Scan the data that follows and count the lines with the string "candidate"; answer with the count alone.

────────────────

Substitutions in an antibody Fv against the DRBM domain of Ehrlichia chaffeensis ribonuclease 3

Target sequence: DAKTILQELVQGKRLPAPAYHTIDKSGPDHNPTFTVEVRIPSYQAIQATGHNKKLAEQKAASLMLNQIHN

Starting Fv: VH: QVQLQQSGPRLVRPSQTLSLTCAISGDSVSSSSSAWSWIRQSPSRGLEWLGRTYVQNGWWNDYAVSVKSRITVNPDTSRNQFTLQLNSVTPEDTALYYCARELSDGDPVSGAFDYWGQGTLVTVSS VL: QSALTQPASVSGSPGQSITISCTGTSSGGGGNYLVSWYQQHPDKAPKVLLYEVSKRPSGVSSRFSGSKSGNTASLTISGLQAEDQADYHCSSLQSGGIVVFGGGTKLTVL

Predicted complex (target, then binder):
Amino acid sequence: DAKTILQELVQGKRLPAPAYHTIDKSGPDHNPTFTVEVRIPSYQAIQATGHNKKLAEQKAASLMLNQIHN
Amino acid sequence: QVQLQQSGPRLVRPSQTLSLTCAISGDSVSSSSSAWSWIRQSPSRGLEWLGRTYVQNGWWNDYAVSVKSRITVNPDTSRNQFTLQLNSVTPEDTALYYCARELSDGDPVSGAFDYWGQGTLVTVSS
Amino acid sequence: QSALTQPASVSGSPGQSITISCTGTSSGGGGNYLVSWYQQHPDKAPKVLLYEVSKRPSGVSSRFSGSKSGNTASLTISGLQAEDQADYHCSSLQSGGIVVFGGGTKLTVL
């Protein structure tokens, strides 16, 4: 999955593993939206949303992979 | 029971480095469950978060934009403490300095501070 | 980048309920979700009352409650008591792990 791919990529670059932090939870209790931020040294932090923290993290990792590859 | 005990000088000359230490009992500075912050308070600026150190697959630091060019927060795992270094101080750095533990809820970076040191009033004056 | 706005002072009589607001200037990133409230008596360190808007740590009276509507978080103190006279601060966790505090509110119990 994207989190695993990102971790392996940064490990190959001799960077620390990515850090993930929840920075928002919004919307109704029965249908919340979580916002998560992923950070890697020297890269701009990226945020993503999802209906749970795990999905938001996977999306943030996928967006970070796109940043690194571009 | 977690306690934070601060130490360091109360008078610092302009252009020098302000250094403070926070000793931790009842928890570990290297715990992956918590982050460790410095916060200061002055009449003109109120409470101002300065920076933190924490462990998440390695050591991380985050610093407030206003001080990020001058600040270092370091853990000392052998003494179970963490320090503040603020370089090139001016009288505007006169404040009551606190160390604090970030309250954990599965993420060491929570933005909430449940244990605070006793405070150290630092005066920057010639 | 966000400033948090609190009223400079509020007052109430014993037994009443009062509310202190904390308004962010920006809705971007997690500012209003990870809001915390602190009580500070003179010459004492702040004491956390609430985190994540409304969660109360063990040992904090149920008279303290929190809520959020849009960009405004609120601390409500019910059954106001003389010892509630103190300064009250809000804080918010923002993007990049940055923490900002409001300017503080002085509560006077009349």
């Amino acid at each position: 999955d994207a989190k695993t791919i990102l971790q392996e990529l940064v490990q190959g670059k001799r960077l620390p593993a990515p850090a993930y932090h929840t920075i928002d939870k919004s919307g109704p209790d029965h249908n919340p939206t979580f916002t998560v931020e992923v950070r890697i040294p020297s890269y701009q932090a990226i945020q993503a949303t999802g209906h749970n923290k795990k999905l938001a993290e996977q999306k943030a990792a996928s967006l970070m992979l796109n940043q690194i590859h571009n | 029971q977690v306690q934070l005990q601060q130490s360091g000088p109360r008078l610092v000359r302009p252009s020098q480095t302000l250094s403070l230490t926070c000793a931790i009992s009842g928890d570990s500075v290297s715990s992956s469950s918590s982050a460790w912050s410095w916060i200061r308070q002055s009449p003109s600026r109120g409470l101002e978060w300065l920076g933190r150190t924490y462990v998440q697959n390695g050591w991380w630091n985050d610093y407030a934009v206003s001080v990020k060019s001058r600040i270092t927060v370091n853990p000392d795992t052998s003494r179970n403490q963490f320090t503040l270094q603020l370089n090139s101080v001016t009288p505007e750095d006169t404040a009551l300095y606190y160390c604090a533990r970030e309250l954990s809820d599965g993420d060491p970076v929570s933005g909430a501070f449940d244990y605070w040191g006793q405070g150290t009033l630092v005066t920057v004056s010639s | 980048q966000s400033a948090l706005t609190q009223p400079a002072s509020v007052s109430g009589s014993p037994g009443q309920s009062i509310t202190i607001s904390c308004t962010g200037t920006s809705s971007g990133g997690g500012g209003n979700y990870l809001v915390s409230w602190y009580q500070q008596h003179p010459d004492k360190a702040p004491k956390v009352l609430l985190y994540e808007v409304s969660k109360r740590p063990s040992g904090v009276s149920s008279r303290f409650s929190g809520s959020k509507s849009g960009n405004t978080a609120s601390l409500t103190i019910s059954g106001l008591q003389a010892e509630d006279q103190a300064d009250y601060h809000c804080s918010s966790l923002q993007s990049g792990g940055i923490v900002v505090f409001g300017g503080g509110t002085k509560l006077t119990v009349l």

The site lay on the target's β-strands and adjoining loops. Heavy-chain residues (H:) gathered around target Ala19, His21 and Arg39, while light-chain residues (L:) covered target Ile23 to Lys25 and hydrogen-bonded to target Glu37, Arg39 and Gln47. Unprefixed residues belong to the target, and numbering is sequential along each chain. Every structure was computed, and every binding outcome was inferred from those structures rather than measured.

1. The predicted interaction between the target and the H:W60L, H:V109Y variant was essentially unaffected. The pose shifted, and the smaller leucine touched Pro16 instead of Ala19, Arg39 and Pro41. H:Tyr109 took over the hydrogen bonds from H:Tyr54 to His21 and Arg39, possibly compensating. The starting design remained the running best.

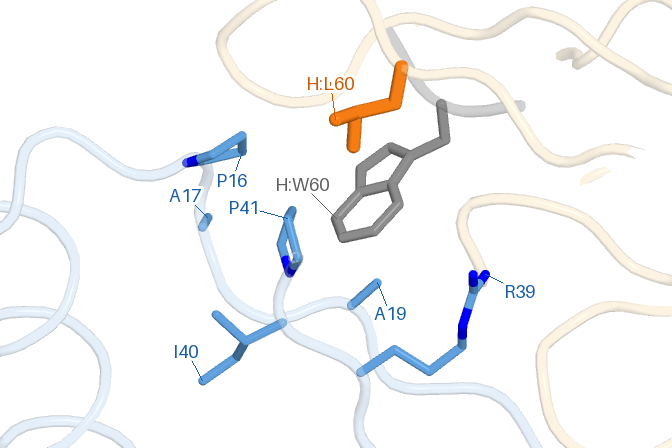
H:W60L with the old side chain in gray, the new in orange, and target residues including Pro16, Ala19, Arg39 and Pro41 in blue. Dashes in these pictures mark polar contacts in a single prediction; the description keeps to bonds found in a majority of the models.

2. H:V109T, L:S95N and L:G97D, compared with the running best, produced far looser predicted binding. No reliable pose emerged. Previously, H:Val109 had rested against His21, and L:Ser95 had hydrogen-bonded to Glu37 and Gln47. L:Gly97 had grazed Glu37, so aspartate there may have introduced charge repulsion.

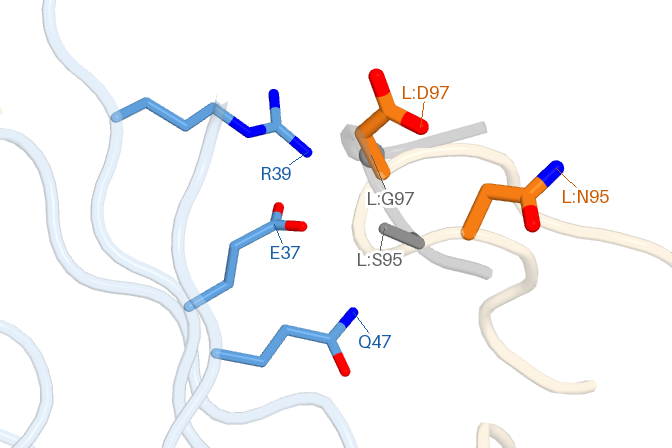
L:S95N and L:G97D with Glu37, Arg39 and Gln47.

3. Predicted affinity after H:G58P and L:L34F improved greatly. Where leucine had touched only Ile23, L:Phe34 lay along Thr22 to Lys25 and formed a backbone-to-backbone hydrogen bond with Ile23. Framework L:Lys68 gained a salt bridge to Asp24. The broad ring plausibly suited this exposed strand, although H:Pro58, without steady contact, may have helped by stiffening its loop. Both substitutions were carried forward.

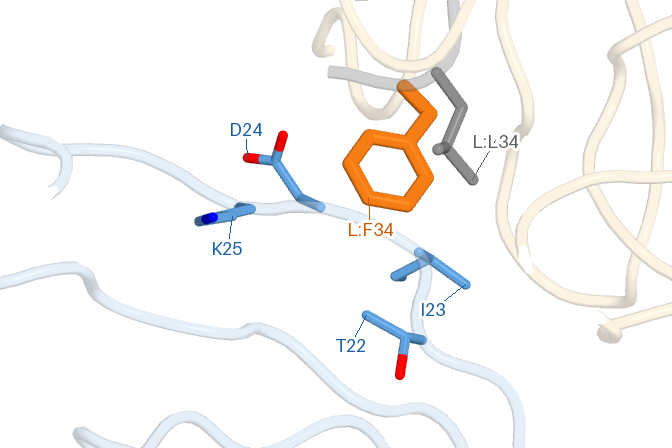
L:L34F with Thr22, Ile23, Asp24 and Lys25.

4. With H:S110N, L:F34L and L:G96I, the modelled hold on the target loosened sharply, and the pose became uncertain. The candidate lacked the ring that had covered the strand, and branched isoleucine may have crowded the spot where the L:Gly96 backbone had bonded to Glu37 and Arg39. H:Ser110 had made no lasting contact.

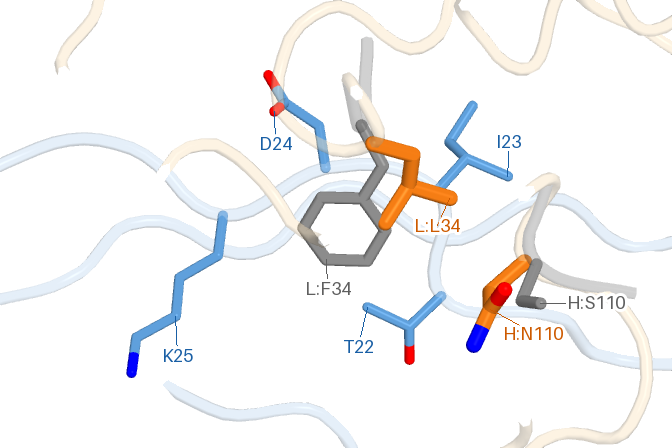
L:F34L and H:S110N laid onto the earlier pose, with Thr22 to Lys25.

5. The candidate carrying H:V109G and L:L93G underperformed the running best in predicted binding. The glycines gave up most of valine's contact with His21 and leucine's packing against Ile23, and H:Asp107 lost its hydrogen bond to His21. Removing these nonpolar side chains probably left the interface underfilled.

────────────────

_Reply_. 2